I suppose we could hand-wave this plot hole away and just say travel's just a lot faster in the future. The future of five years from now, that is. It still seems mighty suspect to me though.

• At one point the Climate Space Station's self destruct sequence is activated, and parts of it begin exploding. Hannah (that's her pointing at the TV at lower left) tearfully watches the even on live TV, knowing her father's somewhere inside the doomed station.

So... how's the TV network getting this perfectly framed shot of the Climate Station hanging in outer space? Does Channel 3 in Atlanta have their own satellite?

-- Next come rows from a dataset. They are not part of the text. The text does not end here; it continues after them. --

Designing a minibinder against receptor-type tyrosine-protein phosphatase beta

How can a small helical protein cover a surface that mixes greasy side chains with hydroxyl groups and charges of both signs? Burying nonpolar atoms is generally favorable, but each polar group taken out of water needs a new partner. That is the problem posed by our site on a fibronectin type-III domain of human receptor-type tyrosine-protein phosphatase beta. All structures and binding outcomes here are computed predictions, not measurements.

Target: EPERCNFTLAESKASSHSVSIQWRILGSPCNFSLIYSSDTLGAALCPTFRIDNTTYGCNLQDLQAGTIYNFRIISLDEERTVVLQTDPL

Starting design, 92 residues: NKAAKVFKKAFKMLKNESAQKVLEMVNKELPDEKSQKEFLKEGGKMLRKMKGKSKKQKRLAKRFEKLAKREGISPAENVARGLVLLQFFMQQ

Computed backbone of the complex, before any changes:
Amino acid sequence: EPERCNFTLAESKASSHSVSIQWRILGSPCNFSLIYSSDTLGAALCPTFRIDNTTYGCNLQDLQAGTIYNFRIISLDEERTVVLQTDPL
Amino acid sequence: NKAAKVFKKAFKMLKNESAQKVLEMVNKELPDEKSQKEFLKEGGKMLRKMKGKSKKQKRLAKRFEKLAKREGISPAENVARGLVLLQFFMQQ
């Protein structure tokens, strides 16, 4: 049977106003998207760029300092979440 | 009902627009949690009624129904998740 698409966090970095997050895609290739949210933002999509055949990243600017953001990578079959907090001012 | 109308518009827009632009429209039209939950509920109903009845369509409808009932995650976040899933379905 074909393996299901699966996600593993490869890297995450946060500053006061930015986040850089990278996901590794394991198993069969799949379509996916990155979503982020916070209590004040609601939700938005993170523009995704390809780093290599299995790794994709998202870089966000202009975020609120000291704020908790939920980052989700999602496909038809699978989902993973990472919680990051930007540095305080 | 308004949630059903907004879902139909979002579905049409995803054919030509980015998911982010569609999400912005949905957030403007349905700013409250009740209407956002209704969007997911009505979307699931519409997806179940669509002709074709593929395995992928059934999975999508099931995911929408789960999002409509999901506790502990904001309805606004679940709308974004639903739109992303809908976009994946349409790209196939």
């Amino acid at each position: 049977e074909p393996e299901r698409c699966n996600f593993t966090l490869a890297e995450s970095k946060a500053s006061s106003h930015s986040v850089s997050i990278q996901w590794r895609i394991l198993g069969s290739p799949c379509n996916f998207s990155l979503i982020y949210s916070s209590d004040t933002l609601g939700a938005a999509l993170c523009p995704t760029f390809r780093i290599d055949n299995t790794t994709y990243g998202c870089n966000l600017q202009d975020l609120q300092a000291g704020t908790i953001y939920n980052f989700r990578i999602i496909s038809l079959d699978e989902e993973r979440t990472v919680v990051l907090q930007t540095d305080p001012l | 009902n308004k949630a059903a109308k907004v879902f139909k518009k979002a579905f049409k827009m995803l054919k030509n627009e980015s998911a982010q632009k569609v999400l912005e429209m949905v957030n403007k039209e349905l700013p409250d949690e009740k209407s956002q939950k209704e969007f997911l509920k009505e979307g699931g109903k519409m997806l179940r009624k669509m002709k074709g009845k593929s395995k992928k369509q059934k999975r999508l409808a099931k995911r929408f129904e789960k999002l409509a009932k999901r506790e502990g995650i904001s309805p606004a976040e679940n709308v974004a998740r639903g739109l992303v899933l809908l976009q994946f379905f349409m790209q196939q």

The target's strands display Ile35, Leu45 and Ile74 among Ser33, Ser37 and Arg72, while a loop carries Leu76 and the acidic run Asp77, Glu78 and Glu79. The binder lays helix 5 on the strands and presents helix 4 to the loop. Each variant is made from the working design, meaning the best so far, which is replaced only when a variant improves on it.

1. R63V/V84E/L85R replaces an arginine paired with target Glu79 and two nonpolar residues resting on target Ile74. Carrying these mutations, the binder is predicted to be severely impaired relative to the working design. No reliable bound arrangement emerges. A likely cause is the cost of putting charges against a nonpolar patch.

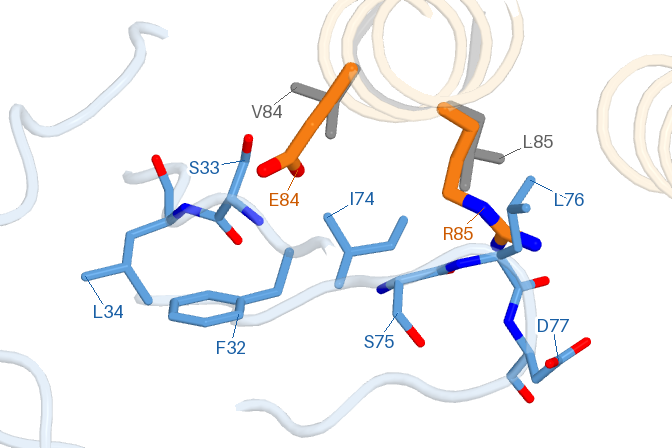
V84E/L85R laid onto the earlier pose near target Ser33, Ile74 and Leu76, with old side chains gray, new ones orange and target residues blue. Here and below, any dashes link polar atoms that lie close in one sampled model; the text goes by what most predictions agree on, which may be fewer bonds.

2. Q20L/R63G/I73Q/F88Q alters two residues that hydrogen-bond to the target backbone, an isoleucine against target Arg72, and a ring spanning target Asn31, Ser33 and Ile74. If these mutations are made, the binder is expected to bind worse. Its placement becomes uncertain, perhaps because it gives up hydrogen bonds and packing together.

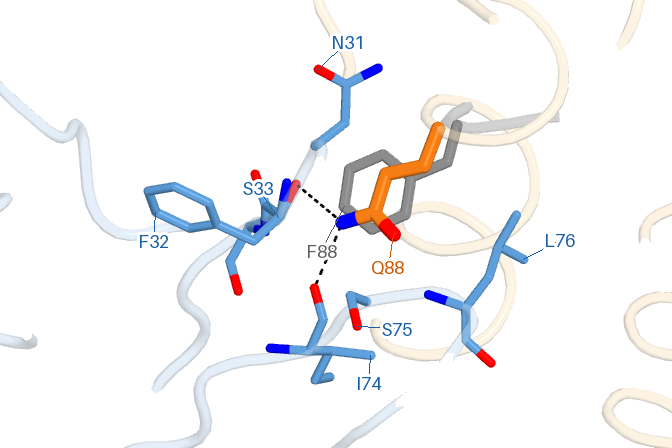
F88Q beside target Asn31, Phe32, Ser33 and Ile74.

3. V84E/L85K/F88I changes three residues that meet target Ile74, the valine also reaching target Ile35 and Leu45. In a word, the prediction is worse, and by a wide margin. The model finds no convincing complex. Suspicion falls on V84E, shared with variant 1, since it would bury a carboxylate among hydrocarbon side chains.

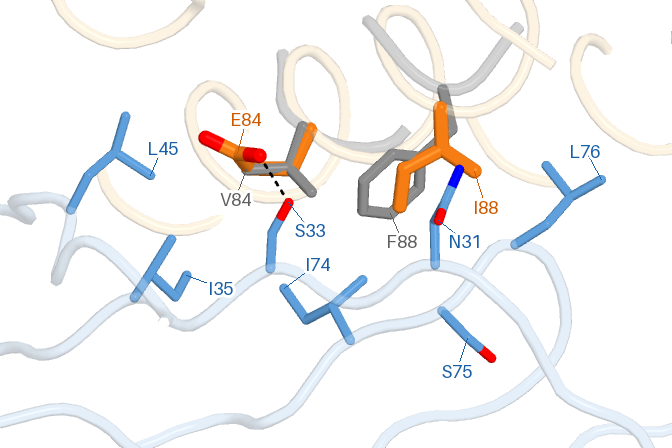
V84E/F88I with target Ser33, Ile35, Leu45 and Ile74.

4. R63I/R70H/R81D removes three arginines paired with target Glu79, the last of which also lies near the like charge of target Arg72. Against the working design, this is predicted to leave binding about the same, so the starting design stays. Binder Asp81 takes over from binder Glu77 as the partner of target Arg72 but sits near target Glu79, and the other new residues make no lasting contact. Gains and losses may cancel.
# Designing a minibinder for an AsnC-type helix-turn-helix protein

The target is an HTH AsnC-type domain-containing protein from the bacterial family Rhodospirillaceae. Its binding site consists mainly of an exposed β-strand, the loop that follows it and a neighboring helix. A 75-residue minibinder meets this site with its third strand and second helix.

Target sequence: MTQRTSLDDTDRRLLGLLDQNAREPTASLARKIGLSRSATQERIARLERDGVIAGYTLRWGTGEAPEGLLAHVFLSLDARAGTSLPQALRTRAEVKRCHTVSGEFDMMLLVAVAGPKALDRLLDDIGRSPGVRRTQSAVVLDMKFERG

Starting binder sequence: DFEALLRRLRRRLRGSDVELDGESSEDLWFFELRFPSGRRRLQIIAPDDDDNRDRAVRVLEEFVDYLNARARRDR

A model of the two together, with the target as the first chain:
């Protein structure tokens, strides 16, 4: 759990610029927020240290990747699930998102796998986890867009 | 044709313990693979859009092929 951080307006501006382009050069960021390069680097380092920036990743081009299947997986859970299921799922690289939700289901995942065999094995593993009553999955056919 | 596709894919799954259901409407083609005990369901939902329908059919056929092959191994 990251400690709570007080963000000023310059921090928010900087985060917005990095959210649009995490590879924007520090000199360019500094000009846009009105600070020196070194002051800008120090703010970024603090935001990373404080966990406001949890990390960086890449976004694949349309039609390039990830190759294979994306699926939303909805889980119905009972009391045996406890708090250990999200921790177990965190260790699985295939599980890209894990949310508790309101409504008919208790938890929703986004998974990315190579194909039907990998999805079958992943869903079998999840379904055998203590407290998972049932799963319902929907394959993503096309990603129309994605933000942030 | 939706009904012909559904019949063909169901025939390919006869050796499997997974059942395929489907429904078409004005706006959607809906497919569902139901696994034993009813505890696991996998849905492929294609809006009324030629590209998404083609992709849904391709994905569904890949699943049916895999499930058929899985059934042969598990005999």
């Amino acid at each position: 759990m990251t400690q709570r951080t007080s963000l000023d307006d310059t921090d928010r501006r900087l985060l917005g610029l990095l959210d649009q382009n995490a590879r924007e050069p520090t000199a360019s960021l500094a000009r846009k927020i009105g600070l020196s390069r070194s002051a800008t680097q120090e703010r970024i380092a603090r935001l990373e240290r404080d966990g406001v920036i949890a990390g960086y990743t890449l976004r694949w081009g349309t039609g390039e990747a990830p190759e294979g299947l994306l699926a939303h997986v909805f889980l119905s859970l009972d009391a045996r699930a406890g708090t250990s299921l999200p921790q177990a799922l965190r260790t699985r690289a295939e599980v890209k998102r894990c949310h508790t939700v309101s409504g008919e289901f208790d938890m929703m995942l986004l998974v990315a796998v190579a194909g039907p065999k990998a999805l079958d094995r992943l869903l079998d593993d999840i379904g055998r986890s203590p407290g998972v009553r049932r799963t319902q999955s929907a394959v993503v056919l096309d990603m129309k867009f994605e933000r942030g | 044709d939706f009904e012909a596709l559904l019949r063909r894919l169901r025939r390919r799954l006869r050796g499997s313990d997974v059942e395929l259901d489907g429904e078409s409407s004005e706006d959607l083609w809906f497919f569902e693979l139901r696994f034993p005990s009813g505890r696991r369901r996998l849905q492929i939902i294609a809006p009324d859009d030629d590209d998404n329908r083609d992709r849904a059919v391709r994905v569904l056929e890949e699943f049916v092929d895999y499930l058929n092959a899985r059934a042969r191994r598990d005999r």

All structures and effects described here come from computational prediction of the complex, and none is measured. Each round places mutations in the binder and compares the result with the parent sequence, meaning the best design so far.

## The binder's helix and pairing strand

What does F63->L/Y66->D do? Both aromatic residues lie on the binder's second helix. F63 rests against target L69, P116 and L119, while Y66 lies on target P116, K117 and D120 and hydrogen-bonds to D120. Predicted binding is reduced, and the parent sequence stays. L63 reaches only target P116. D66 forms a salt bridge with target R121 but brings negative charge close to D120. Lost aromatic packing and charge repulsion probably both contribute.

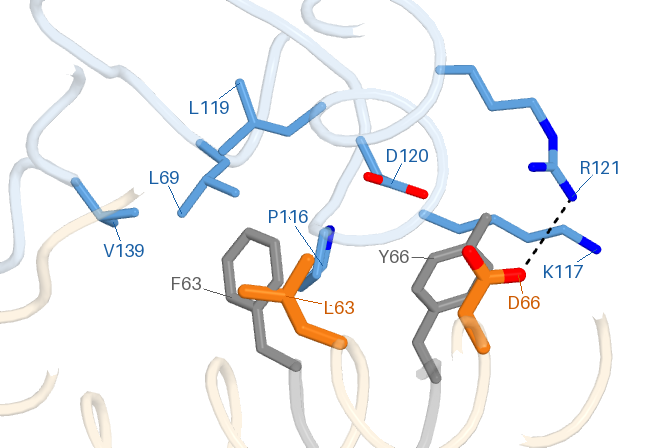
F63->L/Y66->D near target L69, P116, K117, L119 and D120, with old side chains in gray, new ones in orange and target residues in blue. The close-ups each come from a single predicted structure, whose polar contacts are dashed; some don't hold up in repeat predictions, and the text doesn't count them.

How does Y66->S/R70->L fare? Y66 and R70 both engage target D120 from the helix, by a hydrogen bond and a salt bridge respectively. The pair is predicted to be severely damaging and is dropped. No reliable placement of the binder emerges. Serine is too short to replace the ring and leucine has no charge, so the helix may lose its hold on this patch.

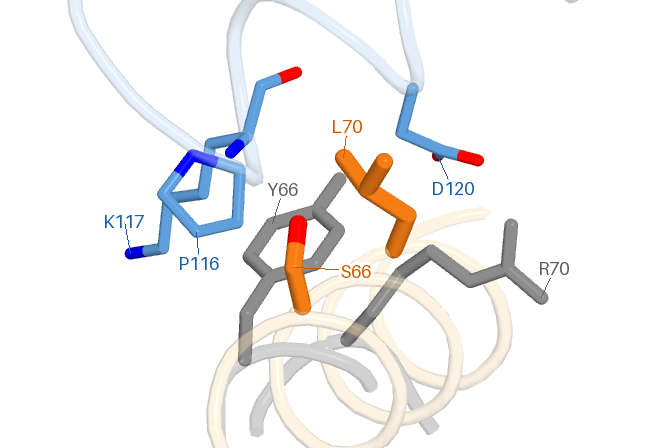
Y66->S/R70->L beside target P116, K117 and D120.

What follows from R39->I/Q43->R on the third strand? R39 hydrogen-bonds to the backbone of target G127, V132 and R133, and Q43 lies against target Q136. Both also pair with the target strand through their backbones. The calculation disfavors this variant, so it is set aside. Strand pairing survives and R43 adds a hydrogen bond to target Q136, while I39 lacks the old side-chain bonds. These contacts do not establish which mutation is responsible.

• In the third act, Dutch Boy starts going crazy and causing unusual and destructive weather events all over the world. Moscow heats up to dangerous levels, India's ravaged by tornadoes and Orlando is hit by a massive lighting storm. At one point the Convention Center's hit by a single lightning bolt, which causes the entire building to violently explode, killing everyone inside.

Pretty sure that's not how lighting works. Maybe the Center was filled with thousands of barrels of napalm for an upcoming weapons convention?

• In Brazil, Dutch Boy causes the temperature to drop so quickly that beachgoers are literally frozen solid in mid-step (!).

This is obviously meant to be horrifying, but the way it's filmed it's downright... cartoonish! Seriously, it looks for all the world like something you'd see in a Roadrunner cartoon!

• In Dubai, a massive (and I do mean massive) tidal wave wipes out the city.

Yeah... I don't think so. See, tsunamis are caused by underwater earthquakes. They have absolutely nothing whatsoever to do with any known weather phenomenon. So unless Dutch Boy could somehow cause an earthquake...

By the way, were you wondering (like I was) how the hell a desert city like Dubai could be menaced by a tidal wave? Welp, I checked with Google Maps, and it's right on the coast of the Persian Gulf. The Burj Khalifa is about two miles inland. So at least they got that part right.


• When Dekkom is captured, the heroes ask him why he sabotaged Dutch Boy. He says he wanted to wipe out America's enemies and "turn back the clock to 1945," when the U.S. was a shining beacon on a hill, and not a bank disguised as a country." 

Credit where it's due, that was a damn good line of dialogue!


• Once the GEOSTORM! is averted, fires go out, tornadoes dissipate and flood waters recede as things go back to normal. Well, almost. Apparently the tsunami in Dubai knocked the Burj Khalifa tower over at an alarming 30º angle, but somehow it didn't collapse or fall over. Eh, no worries. I'm sure it'll be just fine like that from now on.

• I don't know for sure which scenes were original and which were reshoots, but I'll bet anything the ending was changed. I have a feeling Jake probably died in the original version of the film, and his improbable survival was added during the reshoots.

I have a feeling Jake's relationship with Ute was likely beefed up as well in the reshoots. From the minute she introduces herself to Jake, the two of them are laughing it up and working together like they've known each other for years. When the station starts to self destruct, Ute even offers to sacrifice her life to save Jake's!


There's little or no romance in the film, so it wouldn't surprise me if this was a lame attempt at giving Jake a potential love interest.

Geostorm is yet another entry in the "Worldwide Disaster" movie genre, and feels like a pastiche of at least five or six similar films. The scenes of "epic"destruction are obviously meant to wow us, but feel uninspired and downright dull. Warner Bros. reportedly spent millions on reshoots to improve the film, but they needn't have bothered— no amount of cash could save this soggy disaster. I give it a middling C.